Wenn er damit die überzähligen jungen Männer meint, dann lässt sich sein Ziel recht genau berechnen. 1995 leben in Mali 660.000 Knaben zwischen 10 und 14 Jahren, von denen die Jüngsten heuer 28 Jahre alt werden und damit fast schon im Veteranenalter stehen. 2010 gibt es in Mali schon eine Million Knaben zwischen 10 und 14 Jahren. Von ihnen werden erst 2028 die Jüngsten 28 Jahre alt sein. Malis Fähigkeit zum Rekrutieren und zum Absorbieren von Verlusten kann mithin weitere fünfzehn Jahre nur wachsen. Das sollte im Auge behalten, wer die Sterbebereitschaft von Ansar Dine nicht unterschätzen will. Schon deren Gegenoffensive vom 14.1. mit der Einnahme von Diabaly erwischt die Hollandes Militärs auf dem linken Fuß. Im Internet zeigen Kameraden der Ansar, die Shebab Islamisten Somalias, sogar Spottbegabung, wenn sie das Halskreuzchen eines abgeschossenen französischen als Beleg für die Hilflosigkeit des Christengottes online stellen.

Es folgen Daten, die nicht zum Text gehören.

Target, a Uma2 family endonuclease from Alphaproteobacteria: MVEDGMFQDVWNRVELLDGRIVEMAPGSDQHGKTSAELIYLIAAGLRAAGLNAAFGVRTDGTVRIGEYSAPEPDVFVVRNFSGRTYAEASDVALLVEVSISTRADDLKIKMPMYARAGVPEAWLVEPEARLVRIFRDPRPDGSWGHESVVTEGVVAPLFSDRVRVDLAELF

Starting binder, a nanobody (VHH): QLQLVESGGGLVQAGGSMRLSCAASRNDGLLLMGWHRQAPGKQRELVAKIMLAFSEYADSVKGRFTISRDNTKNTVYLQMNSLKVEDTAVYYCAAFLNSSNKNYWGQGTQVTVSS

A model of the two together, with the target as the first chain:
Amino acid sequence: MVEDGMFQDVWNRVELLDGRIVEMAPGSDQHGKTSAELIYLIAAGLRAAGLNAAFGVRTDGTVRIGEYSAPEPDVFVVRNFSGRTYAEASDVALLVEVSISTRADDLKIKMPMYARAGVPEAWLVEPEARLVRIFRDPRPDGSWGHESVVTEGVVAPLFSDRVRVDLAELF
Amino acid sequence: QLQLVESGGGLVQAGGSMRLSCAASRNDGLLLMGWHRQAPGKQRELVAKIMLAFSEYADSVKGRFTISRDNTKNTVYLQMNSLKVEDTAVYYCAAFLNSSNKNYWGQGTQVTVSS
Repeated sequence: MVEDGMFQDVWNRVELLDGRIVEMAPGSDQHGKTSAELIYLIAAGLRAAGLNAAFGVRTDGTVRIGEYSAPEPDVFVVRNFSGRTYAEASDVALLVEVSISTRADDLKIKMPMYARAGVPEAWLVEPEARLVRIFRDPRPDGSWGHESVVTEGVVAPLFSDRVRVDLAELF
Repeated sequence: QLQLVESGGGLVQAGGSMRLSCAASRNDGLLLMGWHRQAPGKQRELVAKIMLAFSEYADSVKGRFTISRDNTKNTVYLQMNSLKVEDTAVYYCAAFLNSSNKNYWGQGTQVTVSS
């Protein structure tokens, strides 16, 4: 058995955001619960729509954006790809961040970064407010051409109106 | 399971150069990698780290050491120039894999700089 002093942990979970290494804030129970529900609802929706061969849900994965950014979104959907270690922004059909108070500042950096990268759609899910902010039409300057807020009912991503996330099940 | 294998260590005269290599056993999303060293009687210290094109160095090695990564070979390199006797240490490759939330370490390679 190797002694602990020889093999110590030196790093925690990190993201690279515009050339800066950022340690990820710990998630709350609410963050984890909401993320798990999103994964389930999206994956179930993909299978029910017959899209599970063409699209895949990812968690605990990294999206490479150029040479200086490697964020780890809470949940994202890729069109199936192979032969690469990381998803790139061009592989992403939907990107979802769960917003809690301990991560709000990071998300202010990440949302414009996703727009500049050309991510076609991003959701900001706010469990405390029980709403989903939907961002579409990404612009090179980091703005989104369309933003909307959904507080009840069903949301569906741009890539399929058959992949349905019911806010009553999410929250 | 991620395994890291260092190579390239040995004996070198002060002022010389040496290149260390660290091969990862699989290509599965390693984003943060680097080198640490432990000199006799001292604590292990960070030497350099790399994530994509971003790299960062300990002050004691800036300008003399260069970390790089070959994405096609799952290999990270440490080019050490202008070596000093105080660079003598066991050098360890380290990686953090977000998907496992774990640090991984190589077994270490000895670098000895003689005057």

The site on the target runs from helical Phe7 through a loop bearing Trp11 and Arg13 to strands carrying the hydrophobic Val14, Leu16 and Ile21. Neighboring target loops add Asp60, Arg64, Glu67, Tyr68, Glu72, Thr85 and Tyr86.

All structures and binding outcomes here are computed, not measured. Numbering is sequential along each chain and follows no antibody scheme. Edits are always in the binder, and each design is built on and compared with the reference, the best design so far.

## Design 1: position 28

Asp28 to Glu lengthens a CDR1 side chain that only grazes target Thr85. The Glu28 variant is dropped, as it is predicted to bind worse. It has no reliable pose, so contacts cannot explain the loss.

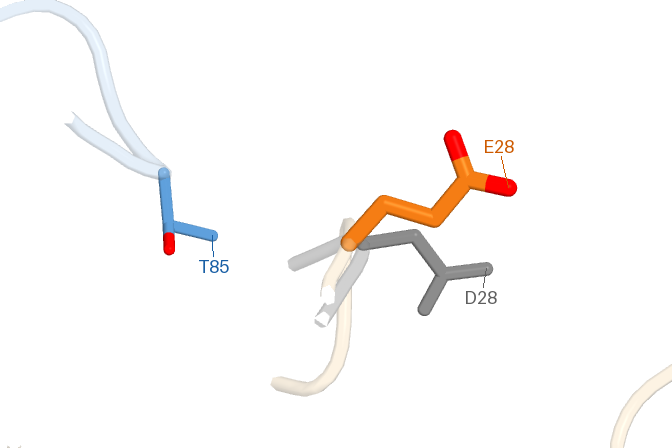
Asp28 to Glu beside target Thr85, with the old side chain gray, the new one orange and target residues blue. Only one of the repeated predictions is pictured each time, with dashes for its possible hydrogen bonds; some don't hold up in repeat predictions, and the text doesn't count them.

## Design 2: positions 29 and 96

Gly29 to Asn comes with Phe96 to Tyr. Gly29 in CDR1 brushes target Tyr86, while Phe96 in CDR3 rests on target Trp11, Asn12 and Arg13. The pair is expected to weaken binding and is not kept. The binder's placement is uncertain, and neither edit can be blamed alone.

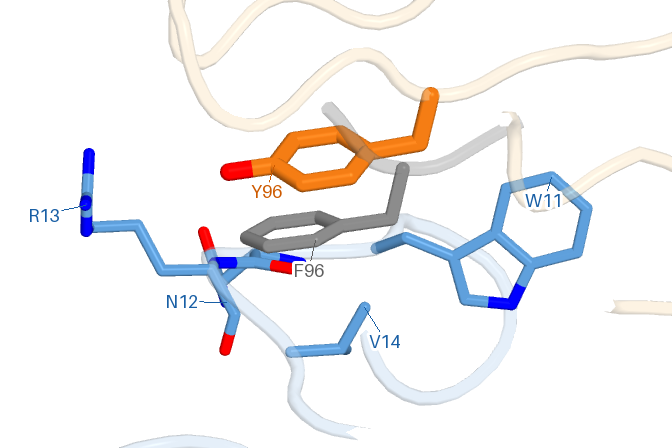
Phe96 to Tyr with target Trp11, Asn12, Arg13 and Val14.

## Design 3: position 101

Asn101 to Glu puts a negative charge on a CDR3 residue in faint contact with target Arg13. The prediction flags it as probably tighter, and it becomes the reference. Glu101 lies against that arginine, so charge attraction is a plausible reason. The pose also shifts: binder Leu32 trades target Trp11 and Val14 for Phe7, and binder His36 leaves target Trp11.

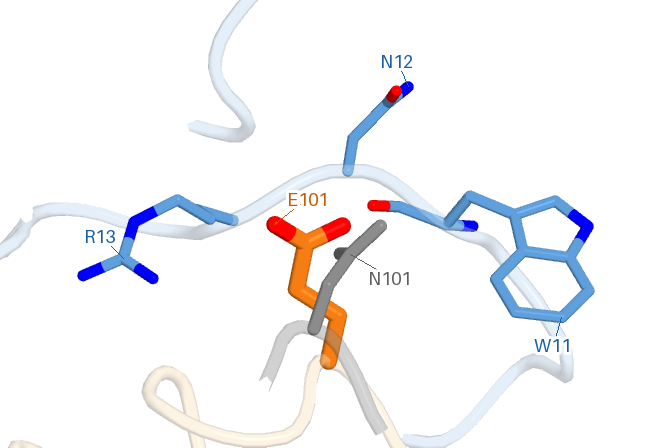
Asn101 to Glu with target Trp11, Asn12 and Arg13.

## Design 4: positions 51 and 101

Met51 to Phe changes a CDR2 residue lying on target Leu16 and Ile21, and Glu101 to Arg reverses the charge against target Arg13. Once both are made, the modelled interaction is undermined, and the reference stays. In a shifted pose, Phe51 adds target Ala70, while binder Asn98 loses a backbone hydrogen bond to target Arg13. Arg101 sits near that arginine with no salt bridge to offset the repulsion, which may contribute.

„Leicht trennt nur die Jugend sich vom Leben“, weiß 1883 schon Preußens Truppenlehrer Colmar von der Goltz („Das Volk in Waffen“). Siebzehnjährige empfiehlt er für die Feuerlinie, weil Ältere schon an die Verlobte denken und nicht sterben wollen. Doch setzt ein solcher Vorschlag immer neue Wellen von Siebzehnjährigen voraus, die ihr Leben heroisch in die Schanze schlagen wollen, weil ältere Brüder die unblutigeren Positionen längst besetzt halten. Doch Goltz argumentiert damals realistisch, denn zu seiner Zeit sind die deutschen Frauen nicht weit entfernt von Malis aktueller Geburtenrate. 2013 aber ist Europa seit einem halben Jahrhundert auch deshalb in Afrika nicht mehr an der Macht, weil seine demografische Abrüstung das erzwungen hat. 1913 haben Deutschland und Frankreich zusammen mit 107 Millionen jugendlichen Menschen fast so viele Einwohner wie Afrika. 2013 aber stehen ihre alternden 145 Millionen – davon viele aus dem Schwarzen Kontinent – gegen mehr als eine Milliarde Afrikaner. Aus einem ungefährdeten 1:1 ist ein niemals durchhaltbares 1:7 geworden.